Ph: Martín Rapallini/Archivo

Tras la presentación del Presupuesto 2026 por parte del presidente Javier Milei, la Unión Industrial Argentina (UIA) expresó un respaldo condicionado al enfoque de estabilidad fiscal y equilibrio macroeconómico.

Martín Rapallini, titular de la entidad, valoró positivamente la reducción de la inflación y el compromiso con una baja gradual de impuestos, considerándolos pasos necesarios para recuperar confianza y previsibilidad en la economía.

Sin embargo, la valoración de la UIA viene acompañada de una advertencia clara: la estabilidad macro no asegura por sí sola el crecimiento del sector productivo. Rapallini destacó tres áreas críticas que, a su juicio, requieren atención urgente: competitividad sistémica, igualdad de condiciones y realidades microeconómicas de las empresas.

En cuanto a la competitividad, la UIA remarcó que el “costo argentino” sigue siendo un obstáculo para la inversión y la expansión industrial. Modernización laboral, menor presión tributaria, infraestructura adecuada y acceso a financiamiento productivo son puntos que, según Rapallini, deberían acompañar la disciplina fiscal para evitar que la industria se estanque mientras se ajustan las cuentas públicas.
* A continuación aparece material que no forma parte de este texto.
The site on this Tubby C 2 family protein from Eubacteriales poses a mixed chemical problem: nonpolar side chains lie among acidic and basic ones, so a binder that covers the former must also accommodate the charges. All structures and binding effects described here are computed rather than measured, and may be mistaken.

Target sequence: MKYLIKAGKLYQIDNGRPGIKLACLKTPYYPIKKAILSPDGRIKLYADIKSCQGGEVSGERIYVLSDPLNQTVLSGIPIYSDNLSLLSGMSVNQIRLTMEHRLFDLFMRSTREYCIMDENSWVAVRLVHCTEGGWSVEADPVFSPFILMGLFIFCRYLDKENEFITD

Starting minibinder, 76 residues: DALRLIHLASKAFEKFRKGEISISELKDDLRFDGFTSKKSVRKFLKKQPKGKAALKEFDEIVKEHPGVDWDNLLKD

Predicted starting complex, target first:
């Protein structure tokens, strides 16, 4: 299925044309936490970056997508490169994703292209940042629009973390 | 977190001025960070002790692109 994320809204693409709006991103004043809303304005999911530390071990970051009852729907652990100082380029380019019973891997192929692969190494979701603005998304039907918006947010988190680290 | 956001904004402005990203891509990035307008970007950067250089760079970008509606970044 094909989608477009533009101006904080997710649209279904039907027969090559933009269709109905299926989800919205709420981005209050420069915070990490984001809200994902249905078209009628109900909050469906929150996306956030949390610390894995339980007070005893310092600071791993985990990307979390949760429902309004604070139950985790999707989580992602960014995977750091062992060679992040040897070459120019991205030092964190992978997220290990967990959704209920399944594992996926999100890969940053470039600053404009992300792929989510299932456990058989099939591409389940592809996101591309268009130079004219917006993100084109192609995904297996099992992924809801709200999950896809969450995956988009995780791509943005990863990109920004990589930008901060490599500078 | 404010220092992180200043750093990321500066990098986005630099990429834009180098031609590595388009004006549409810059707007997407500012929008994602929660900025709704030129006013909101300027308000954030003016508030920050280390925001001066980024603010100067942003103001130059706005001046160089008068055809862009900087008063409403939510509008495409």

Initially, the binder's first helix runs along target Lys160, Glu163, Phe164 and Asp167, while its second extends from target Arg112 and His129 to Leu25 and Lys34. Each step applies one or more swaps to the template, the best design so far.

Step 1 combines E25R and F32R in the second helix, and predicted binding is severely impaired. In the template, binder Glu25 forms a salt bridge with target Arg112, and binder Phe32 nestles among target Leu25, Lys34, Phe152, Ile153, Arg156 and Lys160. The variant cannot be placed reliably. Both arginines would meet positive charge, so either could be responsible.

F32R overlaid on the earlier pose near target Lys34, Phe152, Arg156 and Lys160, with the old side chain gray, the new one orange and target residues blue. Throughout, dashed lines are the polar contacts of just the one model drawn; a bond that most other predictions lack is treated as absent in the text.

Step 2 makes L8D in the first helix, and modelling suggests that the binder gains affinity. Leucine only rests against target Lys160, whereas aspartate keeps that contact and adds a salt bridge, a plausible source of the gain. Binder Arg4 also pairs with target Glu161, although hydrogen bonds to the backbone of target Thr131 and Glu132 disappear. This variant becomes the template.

Sobre igualdad de condiciones, la entidad advirtió sobre los riesgos de una apertura económica acelerada sin reformas internas profundas. En un contexto de competencia global, muchas empresas locales podrían quedar rezagadas frente a compañías extranjeras con costos más bajos y mejor acceso a mercados. La UIA subraya que nivelar la cancha es clave para sostener empleo y generar nuevas inversiones.

Por último, Rapallini insistió en la necesidad de considerar la realidad microeconómica de las empresas: tensiones de corto plazo, acceso al crédito, niveles de demanda y evolución de la tasa de interés afectan directamente la capacidad productiva y la rentabilidad. La estabilidad macroeconómica, si no se traduce en políticas concretas de estímulo a la producción, corre el riesgo de convertirse en una cifra abstracta que no mejora la vida cotidiana de las empresas ni de los trabajadores.